By Dr. Gregg D. Jacobs

Complaints of difficulty falling and staying asleep are common amongst most patients with PTSD (posttraumatic stress disorder) and are one of the symptom criteria for this disorder. PTSD symptom criteria also include recurring distressing dreams of the traumatic event, which may suggest rapid eye movement sleep abnormalities. However, objective sleep-laboratory based studies of small samples of PTSD patients have not yielded consistent findings supporting PTSD patients' subjective complaints of disturbed sleep.

In the May 2004 (61:508-516) issue of the Archives of General Psychiatry, Dr. Naomi Breslau and colleagues conducted a large scale, community-based study of sleep in PTSD patients using sleep laboratory assessments. The study involved 71 PTSD patients who slept in the laboratory for two nights. Subjects ranged in age from 31-40 years. These PTSD patients were compared to the sleep of control subjects.
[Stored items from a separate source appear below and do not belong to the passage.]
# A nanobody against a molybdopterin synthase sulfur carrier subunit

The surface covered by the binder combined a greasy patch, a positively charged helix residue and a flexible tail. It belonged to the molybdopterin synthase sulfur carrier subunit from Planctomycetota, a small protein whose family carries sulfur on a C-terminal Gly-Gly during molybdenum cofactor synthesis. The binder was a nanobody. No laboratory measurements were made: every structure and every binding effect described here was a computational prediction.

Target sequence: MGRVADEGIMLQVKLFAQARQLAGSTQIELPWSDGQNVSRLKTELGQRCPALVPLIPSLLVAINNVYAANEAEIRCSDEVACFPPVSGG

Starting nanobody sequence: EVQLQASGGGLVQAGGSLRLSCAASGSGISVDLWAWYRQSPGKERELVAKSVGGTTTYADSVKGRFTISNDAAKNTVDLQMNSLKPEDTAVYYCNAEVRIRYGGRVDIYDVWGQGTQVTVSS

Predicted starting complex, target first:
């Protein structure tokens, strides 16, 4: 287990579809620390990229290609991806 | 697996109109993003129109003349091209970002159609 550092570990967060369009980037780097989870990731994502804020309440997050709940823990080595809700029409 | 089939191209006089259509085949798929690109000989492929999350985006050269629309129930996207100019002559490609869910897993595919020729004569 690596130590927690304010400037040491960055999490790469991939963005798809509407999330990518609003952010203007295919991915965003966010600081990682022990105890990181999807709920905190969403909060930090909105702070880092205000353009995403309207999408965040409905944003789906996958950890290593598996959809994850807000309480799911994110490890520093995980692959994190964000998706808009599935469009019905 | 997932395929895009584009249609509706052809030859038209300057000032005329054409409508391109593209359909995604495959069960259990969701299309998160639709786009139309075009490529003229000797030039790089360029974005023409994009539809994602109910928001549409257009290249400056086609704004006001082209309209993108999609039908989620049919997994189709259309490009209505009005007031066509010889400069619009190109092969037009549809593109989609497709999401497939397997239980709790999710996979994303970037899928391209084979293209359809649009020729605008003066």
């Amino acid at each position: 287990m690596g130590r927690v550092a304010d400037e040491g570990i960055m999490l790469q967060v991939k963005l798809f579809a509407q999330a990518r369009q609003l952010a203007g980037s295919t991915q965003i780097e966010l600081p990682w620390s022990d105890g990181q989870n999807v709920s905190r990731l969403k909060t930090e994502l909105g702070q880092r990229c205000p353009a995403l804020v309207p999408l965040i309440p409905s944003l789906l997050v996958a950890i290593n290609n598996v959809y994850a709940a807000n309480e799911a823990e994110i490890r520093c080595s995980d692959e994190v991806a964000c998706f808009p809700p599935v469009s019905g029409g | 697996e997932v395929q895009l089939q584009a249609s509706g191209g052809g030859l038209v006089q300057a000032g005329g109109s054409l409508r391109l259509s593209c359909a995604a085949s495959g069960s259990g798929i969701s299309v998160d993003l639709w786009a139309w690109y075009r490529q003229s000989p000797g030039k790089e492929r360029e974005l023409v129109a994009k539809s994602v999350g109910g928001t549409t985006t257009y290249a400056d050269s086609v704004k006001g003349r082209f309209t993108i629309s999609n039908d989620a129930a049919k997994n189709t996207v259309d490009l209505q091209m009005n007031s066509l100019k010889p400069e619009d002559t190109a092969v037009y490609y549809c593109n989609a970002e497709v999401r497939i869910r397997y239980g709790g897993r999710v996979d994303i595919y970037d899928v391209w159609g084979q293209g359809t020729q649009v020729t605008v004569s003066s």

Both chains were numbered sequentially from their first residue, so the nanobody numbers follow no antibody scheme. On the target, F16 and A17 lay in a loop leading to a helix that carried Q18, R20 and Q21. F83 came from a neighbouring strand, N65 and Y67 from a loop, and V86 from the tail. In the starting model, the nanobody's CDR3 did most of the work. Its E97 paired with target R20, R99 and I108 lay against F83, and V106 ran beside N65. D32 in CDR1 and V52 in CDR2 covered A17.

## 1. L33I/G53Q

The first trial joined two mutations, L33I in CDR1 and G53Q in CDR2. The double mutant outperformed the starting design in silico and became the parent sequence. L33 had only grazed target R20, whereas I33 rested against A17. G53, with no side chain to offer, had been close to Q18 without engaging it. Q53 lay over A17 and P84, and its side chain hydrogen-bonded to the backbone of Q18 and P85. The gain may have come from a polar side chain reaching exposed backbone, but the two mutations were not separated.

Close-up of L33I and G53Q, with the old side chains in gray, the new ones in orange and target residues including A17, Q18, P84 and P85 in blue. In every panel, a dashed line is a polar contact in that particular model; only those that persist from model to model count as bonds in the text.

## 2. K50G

The researchers found no differences between PTSD and control subjects on measures of sleep-onset latency or wake time after sleep onset despite the fact that PTSD patients reported more problems falling and staying asleep. Furthermore, no difference was found between groups on measures of daytime alertness. Thus, objective measures of sleep did not demonstrate sleep disturbance in PTSD patients compared to controls. These findings parallel many studies on insomnia patients that have found modest disturbances in objectively measured sleep compared to subjective complaints of significantly disturbed sleep.